Jesse is pointing out that successful traders need to minimize mistakes. It’s the same in war, or in sports contests. Most battles and sports games are not won by moments of genius - these are few and far between. The contestants who make fewest errors win most contests.

The “lucky” trader is one who minimizes mistakes AND, if they do make a mistake, acts to minimize the damage by exiting from the situation quickly. In practice this means having a written plan for each trade you enter, the most important element of which is the stop-loss.

Reminiscences of a Stock Operator

Quick Thinking

Christian Siva-Jothy was Head of Proprietary Trading with Goldman Sachs. (Prop trading is when firms trade for themselves rather than on behalf of customers for fees.)

Siva-Jothy made his name on seemingly high-risk trades he made in the immediate wake of the first airliner crash into the World Trade Center in 2001.

“The first thing I noticed on the TV was that it was a perfectly clear blue sky day. I’m a helicopter pilot and I’ve been flying for 14 years. I know that when you’ve got a plane that’s going down, you don’t aim for the tallest building to fly into.
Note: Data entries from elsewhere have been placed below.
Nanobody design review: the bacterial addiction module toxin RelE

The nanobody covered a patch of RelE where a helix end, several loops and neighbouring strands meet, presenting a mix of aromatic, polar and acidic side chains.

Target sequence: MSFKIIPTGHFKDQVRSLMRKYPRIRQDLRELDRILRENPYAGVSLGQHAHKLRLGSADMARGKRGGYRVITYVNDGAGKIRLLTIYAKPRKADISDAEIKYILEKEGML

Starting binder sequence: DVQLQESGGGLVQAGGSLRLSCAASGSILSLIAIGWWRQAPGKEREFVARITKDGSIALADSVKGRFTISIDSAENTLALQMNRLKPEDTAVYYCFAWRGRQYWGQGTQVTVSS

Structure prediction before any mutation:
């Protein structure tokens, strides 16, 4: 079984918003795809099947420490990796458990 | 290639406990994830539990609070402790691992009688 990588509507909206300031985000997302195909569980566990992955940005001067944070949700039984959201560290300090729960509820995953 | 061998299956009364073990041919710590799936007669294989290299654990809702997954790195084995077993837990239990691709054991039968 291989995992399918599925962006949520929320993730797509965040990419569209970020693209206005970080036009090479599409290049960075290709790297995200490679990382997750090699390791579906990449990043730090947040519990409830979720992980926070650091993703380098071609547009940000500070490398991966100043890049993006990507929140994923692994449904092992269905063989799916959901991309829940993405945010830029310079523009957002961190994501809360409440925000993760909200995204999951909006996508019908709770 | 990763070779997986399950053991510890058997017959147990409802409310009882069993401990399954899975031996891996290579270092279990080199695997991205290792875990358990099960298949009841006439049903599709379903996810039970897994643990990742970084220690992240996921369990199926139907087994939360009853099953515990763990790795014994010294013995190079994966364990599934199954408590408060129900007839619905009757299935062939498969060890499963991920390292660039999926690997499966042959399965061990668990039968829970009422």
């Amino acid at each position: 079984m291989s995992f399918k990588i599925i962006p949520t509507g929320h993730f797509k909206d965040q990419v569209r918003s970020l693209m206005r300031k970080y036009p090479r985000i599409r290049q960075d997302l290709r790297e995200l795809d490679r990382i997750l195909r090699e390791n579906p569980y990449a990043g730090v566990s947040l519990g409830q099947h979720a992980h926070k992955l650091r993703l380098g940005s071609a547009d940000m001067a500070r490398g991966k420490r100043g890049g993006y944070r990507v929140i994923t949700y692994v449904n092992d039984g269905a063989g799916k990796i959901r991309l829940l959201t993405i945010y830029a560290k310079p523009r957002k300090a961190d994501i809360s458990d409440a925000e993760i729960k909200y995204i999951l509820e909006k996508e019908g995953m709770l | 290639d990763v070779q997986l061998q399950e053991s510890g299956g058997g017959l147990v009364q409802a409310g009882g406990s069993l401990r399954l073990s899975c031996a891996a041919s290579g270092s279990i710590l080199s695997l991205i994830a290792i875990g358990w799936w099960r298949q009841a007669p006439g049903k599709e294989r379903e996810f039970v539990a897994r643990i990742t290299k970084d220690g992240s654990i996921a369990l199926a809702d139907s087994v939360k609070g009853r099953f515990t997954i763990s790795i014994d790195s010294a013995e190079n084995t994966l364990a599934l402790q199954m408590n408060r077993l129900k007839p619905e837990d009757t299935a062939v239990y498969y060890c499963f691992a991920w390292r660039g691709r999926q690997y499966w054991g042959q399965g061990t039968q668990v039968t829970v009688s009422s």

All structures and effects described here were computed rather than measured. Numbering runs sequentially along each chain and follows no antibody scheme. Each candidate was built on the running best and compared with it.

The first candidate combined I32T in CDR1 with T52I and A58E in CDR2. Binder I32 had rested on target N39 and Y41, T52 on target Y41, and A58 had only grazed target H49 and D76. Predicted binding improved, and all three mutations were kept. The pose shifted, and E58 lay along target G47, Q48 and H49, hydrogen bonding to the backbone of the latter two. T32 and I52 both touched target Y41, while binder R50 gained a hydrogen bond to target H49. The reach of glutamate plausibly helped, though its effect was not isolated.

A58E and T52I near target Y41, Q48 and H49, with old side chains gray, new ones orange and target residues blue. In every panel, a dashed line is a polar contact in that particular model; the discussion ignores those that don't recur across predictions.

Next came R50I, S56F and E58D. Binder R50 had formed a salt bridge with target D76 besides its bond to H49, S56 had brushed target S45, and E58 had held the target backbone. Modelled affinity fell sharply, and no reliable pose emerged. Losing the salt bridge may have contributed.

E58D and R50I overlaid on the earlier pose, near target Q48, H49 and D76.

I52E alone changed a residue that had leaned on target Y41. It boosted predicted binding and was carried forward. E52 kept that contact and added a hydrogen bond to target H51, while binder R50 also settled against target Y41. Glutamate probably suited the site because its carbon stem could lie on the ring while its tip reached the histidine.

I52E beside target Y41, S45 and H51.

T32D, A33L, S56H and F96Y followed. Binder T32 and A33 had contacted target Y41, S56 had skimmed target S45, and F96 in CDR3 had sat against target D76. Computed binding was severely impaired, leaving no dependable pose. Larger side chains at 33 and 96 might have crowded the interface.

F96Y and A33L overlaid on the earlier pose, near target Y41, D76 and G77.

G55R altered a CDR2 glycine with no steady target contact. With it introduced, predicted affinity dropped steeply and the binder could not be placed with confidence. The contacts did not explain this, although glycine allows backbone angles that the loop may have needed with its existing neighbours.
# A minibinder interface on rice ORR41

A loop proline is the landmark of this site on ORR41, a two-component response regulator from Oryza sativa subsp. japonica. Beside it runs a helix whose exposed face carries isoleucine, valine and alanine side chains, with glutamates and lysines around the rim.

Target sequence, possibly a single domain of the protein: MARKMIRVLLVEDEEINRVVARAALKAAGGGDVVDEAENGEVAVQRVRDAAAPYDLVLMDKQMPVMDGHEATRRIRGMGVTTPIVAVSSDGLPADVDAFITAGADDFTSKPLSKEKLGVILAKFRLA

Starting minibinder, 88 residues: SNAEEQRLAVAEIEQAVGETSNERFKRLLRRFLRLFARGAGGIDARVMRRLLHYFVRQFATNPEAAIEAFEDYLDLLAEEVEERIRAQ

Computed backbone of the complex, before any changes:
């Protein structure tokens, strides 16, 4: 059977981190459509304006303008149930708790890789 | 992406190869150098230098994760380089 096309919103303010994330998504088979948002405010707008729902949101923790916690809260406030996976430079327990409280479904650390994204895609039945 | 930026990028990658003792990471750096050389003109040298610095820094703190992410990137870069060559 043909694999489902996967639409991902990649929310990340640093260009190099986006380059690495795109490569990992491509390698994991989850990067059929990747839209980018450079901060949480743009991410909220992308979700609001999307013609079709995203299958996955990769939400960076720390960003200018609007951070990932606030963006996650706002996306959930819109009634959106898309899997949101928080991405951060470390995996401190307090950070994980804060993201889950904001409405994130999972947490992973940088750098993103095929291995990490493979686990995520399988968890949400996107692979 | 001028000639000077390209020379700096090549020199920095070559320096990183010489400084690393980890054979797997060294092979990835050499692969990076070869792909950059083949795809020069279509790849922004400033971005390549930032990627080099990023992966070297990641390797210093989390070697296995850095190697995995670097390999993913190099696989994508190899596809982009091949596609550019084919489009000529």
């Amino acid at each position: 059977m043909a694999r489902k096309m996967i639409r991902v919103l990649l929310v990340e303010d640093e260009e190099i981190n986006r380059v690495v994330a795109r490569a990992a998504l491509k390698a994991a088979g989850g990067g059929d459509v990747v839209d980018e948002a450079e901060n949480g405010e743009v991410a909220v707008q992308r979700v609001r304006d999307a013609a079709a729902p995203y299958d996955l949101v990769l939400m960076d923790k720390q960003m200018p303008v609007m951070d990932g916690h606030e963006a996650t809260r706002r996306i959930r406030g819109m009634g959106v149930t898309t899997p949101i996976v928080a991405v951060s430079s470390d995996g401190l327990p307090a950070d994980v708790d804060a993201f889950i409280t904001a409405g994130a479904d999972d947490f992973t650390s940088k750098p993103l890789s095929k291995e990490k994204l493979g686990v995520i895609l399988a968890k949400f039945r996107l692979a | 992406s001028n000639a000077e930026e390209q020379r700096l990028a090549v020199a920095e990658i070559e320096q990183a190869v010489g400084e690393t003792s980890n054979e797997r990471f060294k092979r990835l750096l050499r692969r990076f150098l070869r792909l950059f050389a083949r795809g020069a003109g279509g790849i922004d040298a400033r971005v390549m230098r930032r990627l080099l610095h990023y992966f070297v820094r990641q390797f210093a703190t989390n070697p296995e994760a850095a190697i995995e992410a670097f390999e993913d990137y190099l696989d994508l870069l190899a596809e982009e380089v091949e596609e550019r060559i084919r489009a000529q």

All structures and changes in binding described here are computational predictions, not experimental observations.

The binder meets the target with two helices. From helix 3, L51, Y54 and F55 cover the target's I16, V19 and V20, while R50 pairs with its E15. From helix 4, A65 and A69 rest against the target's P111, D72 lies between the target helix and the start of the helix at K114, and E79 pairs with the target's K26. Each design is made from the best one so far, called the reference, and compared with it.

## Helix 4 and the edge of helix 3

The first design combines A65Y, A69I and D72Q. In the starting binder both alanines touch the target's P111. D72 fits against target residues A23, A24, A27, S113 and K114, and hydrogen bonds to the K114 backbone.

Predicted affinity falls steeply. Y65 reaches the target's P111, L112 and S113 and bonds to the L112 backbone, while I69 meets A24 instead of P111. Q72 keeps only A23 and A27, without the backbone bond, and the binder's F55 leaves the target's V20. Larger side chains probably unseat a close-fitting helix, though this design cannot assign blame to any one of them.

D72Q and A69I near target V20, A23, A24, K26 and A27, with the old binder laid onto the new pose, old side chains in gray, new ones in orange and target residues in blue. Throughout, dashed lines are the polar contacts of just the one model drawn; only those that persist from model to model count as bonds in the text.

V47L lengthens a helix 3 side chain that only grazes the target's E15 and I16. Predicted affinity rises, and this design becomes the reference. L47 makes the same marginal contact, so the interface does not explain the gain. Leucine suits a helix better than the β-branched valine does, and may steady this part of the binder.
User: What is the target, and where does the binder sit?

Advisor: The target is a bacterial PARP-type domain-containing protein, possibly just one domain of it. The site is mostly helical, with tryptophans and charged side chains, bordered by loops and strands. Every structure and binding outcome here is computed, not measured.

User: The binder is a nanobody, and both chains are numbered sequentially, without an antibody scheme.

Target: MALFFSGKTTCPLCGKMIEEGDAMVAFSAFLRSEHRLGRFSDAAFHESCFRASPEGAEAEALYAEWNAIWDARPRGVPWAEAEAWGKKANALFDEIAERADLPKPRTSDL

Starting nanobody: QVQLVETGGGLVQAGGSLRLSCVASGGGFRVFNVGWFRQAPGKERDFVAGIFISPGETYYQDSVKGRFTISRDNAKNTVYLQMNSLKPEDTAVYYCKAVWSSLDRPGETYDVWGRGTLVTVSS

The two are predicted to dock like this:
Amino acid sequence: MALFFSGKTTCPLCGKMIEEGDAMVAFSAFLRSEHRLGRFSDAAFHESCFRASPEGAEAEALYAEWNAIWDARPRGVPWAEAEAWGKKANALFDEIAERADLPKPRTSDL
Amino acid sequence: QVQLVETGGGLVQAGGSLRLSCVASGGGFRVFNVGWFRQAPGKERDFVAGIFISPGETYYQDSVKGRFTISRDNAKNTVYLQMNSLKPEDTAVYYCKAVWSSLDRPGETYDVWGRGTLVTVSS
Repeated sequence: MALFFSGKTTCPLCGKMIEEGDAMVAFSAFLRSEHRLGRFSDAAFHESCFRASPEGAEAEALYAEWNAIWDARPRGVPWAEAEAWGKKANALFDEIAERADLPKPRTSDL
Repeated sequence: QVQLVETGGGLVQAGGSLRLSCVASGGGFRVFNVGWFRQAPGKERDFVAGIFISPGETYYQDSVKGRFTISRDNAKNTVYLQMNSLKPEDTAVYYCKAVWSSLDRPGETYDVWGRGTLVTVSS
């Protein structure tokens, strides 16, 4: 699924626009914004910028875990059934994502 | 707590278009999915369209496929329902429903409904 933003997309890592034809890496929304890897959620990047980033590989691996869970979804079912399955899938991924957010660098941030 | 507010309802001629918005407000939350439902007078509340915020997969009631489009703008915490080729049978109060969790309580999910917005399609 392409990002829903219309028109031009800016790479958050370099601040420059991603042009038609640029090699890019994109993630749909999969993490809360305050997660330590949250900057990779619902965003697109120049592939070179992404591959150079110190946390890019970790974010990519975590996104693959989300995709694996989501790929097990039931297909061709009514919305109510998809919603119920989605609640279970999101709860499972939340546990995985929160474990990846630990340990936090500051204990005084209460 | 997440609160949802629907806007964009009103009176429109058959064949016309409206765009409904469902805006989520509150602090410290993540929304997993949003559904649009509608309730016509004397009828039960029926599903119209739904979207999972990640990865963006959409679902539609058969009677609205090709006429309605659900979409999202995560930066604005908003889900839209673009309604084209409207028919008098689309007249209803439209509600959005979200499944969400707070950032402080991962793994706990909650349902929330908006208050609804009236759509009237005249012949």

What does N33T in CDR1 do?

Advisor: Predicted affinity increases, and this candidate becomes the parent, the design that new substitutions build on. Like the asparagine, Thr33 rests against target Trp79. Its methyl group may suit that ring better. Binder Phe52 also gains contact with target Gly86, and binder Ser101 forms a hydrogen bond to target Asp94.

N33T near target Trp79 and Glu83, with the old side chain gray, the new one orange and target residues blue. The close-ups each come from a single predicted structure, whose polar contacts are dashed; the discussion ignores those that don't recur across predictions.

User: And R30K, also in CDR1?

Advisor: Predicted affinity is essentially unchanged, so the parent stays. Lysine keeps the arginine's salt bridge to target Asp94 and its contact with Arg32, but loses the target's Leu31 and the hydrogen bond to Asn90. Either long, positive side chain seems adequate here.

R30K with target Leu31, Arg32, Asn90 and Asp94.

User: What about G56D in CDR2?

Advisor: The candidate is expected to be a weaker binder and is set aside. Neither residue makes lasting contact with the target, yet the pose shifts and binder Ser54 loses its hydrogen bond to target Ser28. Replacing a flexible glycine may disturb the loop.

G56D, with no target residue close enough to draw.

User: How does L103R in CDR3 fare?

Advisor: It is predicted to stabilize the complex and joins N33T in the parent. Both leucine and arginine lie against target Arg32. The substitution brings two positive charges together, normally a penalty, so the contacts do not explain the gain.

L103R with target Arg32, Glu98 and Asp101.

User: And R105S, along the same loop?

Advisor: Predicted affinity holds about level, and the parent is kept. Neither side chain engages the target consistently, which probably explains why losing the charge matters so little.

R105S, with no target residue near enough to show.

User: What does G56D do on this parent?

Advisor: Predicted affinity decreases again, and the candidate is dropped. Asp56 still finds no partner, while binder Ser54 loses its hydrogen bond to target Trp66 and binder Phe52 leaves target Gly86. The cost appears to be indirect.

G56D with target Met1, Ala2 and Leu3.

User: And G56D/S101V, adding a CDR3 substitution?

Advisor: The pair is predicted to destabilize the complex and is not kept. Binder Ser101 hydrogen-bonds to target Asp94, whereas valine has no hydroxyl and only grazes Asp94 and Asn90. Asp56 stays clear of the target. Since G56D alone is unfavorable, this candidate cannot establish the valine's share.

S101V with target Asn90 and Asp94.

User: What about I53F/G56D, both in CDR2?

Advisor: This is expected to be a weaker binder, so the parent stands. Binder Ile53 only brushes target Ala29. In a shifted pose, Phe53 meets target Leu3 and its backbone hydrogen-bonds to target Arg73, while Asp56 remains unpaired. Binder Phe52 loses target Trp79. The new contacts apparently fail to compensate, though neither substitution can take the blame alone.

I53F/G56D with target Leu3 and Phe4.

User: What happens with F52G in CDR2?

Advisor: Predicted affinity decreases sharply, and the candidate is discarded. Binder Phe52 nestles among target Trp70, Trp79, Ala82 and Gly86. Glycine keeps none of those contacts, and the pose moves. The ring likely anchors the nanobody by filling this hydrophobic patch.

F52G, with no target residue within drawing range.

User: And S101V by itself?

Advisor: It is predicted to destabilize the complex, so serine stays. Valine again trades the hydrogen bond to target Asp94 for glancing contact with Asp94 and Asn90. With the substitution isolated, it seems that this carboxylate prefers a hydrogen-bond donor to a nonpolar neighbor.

“I immediately thought, ‘terrorist act’. I figured this was going to whack consumer sentiment… I bought Eurodollars…

Markets can be Unbelievably Slow to React

“Strangely, I think they rallied no more than 13 basis points on the day. Markets can be unbelievably slow to figure out the consequences of big events.”

The capacity of markets to react slowly to events was also noted by Jesse Livermore, who said:

“The Street paid no attention to the earthquake the first day or two. They’ll tell you that it was because the first dispatches were not so alarming, but I think it was because it took so long to change the point of view of the public toward the securities markets. Even the professional traders for the most part were slow and shortsighted.”

Christian Siva-Jothy’s Favorite Book - Reminiscences of a Stock Operator

Interestingly enough, it turns out that Christian Siva-Jothy is well acquainted with Jesse Livermore. When asked – by Steven Drobny, in The House of Money – “Are there any books that you recommend to your traders,” Siva-Jothy responded:

“My favorite book in relation to markets is Reminiscences of a Stock Operator, by Edwin Lefèvre. I’ve probably read it four or five times, and I love it every time I read it. He talks about everything, about risk, about hubris, about passion, everything.”